#### The problem:
Write out exactly the lines of the material below, beginning at the top and ending at the line that contains "structure tokens, strides".

#### Data provided:
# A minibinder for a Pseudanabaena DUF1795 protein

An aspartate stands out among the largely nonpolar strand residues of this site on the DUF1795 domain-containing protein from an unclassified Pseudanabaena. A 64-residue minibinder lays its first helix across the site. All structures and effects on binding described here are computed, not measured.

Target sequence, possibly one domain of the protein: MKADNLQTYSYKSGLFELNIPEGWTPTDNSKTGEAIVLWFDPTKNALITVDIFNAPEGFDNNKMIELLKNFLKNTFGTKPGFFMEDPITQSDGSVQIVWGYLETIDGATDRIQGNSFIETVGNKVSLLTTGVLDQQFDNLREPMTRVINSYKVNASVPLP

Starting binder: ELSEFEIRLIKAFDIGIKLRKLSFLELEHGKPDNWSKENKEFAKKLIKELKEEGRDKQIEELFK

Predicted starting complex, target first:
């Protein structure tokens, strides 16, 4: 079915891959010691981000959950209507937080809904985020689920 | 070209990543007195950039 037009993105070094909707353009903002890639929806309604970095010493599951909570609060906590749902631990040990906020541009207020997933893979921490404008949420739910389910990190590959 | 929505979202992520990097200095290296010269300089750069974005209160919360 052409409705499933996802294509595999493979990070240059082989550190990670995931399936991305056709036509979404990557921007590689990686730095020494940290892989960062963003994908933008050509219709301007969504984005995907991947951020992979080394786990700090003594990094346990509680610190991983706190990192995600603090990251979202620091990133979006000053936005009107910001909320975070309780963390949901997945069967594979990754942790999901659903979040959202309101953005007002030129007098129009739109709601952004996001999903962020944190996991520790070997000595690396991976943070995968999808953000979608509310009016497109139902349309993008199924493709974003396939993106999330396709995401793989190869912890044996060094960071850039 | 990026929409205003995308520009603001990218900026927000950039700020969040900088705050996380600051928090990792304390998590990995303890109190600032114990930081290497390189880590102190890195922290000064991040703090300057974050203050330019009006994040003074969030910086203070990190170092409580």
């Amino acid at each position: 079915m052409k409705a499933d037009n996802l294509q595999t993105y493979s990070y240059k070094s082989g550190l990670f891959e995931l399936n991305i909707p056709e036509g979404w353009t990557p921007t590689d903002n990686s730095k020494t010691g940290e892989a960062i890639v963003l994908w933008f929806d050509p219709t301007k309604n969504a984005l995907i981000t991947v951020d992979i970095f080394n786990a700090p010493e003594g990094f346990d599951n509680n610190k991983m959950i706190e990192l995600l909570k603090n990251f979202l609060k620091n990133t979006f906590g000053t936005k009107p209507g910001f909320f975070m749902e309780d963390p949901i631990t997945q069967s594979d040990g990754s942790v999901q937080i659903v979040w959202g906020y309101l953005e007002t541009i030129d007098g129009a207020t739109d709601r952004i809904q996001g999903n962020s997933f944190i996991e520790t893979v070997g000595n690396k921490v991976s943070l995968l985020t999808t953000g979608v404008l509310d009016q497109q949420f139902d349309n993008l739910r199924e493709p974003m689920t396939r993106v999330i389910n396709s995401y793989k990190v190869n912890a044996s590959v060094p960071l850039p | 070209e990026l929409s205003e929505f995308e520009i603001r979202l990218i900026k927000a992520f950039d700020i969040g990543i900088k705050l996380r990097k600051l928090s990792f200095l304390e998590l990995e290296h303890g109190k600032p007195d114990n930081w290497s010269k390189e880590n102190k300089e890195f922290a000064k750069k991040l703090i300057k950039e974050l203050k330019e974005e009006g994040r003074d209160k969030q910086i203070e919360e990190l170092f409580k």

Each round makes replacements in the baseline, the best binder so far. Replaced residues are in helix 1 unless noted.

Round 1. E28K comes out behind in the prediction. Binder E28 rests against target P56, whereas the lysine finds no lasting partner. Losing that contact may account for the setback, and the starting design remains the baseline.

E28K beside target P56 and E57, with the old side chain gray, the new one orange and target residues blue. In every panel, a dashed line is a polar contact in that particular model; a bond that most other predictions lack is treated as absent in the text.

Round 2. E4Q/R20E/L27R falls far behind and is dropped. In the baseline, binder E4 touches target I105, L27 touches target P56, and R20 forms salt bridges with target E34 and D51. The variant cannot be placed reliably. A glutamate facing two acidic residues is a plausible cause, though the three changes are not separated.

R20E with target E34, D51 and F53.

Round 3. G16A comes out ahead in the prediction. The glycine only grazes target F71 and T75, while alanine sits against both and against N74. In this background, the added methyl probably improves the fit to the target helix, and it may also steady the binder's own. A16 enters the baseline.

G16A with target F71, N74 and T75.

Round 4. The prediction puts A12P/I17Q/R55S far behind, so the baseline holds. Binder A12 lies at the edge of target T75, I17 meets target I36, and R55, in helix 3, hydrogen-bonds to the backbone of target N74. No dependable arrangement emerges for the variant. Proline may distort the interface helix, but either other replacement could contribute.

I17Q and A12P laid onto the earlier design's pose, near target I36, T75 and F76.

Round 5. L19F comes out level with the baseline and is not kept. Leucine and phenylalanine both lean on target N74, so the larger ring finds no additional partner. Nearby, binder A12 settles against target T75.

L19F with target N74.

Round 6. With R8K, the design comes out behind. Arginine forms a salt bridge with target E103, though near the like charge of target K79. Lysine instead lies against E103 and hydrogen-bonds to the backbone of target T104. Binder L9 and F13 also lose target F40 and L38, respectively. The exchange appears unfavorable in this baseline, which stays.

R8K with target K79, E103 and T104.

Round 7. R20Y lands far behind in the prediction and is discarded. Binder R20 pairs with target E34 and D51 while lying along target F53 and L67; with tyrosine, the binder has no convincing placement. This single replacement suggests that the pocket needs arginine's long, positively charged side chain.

#### Result for this task:
# A minibinder for a Pseudanabaena DUF1795 protein

An aspartate stands out among the largely nonpolar strand residues of this site on the DUF1795 domain-containing protein from an unclassified Pseudanabaena. A 64-residue minibinder lays its first helix across the site. All structures and effects on binding described here are computed, not measured.

Target sequence, possibly one domain of the protein: MKADNLQTYSYKSGLFELNIPEGWTPTDNSKTGEAIVLWFDPTKNALITVDIFNAPEGFDNNKMIELLKNFLKNTFGTKPGFFMEDPITQSDGSVQIVWGYLETIDGATDRIQGNSFIETVGNKVSLLTTGVLDQQFDNLREPMTRVINSYKVNASVPLP

Starting binder: ELSEFEIRLIKAFDIGIKLRKLSFLELEHGKPDNWSKENKEFAKKLIKELKEEGRDKQIEELFK

Predicted starting complex, target first:
């Protein structure tokens, strides 16, 4: 079915891959010691981000959950209507937080809904985020689920 | 070209990543007195950039 037009993105070094909707353009903002890639929806309604970095010493599951909570609060906590749902631990040990906020541009207020997933893979921490404008949420739910389910990190590959 | 929505979202992520990097200095290296010269300089750069974005209160919360 052409409705499933996802294509595999493979990070240059082989550190990670995931399936991305056709036509979404990557921007590689990686730095020494940290892989960062963003994908933008050509219709301007969504984005995907991947951020992979080394786990700090003594990094346990509680610190991983706190990192995600603090990251979202620091990133979006000053936005009107910001909320975070309780963390949901997945069967594979990754942790999901659903979040959202309101953005007002030129007098129009739109709601952004996001999903962020944190996991520790070997000595690396991976943070995968999808953000979608509310009016497109139902349309993008199924493709974003396939993106999330396709995401793989190869912890044996060094960071850039 | 990026929409205003995308520009603001990218900026927000950039700020969040900088705050996380600051928090990792304390998590990995303890109190600032114990930081290497390189880590102190890195922290000064991040703090300057974050203050330019009006994040003074969030910086203070990190170092409580």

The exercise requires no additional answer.